In the previous post, I reviewed part of Steven Bouma-Prediger’s book For the Beauty of the Earth: a Christian vision for creation care. We noted that, at some level, “authentic Christian faith requires ecological obedience.” Obstacles to that obedience can include incorrect theology, lack of value, indifference in discipleship. Bouma-Prediger underscored both theology and value: “We care for only what we love. We love only what we know. We truly know only what we experience.”
Jesus Died for Creation
“Put the Bible on the shelf for a couple decades”, that’s what Thomas Berry suggests as the way forward. However, Bouma-Prediger unpacks a robust, concise biblical theology of creation as the rationale for creation care in chapter four. His close reading of Genesis, Job, and Colossians reveals the inherent goodness of creation contra the anti-material impulse of evangelical faith. Noting God’s covenant with creation, the God-centered Creator theme in Job, and Christ as agent, redeemer, and lord of creation, the Scriptural weight moves the reader to repentance over a low view of creation and into a high view of God’s good and broken world. After all, Jesus reconciles all things on heaven and on earth “by the blood of his cross” (Col 1:20). In short, ecology or environmental discipleship is a gospel issue because Jesus died to reconcile and heal creation and offer it back to the Creator. Offering a balanced reflection on our responsibility to care for the earth, he writes:
It is a false to claim that concern for the earth is not legitimate feature of authentic Christian discipleship as it is to claim that care for the earth is the sum total of what it means to be a disciple of Christ.

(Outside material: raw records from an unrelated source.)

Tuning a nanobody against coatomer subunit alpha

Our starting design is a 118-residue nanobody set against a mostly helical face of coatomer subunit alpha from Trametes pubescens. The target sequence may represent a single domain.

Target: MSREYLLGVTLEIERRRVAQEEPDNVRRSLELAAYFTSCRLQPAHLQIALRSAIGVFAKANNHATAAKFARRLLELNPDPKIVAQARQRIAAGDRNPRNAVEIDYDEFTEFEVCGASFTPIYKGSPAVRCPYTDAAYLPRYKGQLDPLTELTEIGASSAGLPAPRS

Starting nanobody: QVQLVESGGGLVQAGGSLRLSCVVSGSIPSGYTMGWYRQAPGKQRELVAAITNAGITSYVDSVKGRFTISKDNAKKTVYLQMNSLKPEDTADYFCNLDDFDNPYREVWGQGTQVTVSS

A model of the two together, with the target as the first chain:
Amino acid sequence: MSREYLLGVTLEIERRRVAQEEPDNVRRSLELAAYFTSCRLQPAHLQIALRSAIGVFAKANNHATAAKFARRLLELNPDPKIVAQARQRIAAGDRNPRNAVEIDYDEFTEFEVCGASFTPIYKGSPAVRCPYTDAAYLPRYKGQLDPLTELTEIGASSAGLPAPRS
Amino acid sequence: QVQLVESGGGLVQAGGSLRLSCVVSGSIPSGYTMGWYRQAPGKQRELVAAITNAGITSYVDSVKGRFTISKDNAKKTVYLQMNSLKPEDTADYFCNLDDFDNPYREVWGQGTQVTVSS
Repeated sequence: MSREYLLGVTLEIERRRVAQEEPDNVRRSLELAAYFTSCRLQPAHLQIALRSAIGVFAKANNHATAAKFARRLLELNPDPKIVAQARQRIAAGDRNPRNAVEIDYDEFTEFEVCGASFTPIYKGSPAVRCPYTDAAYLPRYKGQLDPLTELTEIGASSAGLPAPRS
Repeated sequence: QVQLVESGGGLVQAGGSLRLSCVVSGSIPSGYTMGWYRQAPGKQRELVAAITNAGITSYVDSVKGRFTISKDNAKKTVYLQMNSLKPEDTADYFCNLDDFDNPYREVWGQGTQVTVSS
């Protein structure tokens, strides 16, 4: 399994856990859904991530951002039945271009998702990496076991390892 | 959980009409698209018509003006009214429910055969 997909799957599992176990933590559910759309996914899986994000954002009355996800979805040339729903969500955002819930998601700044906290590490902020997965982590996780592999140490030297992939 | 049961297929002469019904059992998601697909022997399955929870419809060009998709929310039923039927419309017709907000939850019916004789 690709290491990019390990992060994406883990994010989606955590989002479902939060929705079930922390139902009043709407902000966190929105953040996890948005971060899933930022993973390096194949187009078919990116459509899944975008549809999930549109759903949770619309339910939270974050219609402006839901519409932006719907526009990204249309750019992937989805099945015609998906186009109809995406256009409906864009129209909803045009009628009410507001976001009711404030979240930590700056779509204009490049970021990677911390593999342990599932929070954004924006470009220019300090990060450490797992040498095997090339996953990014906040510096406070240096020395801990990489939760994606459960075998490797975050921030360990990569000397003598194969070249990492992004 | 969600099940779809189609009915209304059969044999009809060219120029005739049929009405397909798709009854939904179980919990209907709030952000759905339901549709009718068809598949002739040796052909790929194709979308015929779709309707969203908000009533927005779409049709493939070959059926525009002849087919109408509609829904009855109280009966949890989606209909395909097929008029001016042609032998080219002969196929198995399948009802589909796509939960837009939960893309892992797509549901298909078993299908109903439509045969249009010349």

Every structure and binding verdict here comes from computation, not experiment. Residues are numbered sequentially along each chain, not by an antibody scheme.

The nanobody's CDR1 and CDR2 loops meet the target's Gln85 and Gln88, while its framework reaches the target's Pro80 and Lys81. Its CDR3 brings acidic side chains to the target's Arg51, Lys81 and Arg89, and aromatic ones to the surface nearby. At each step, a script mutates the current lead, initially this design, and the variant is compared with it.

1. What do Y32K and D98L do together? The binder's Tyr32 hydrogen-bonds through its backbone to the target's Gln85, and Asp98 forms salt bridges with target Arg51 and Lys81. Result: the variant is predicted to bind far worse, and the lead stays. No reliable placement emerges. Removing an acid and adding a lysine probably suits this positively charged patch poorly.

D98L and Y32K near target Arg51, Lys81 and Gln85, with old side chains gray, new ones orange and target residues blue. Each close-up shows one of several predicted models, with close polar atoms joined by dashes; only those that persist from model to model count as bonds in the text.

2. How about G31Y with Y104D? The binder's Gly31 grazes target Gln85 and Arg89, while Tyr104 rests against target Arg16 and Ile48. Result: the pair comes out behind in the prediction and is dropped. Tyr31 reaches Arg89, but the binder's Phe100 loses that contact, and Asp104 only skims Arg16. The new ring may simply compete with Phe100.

Alternative Environmental Ethics
Pressing into the nuances of ecological ethics, the author present a case based on systematic theology, followed by an examination of faulty motivations for eco-ethics. He exposes the wisdom, folly and idolatry associated with the following views: Conservationist Movement (too anthropocentric), Rights of Future Generations (appeals to morality and justice), Animal Rights (not ecocentric), Biocentrism (life-centered not God-centered), Wilderness Movement (displaces humanity), Land Ethic (learn to think like a mountain, insightful but limited) & Deep Ecology, which acknowledges the intrinsic moral value of the natural world (this puts humans and all biotic life on the same plane).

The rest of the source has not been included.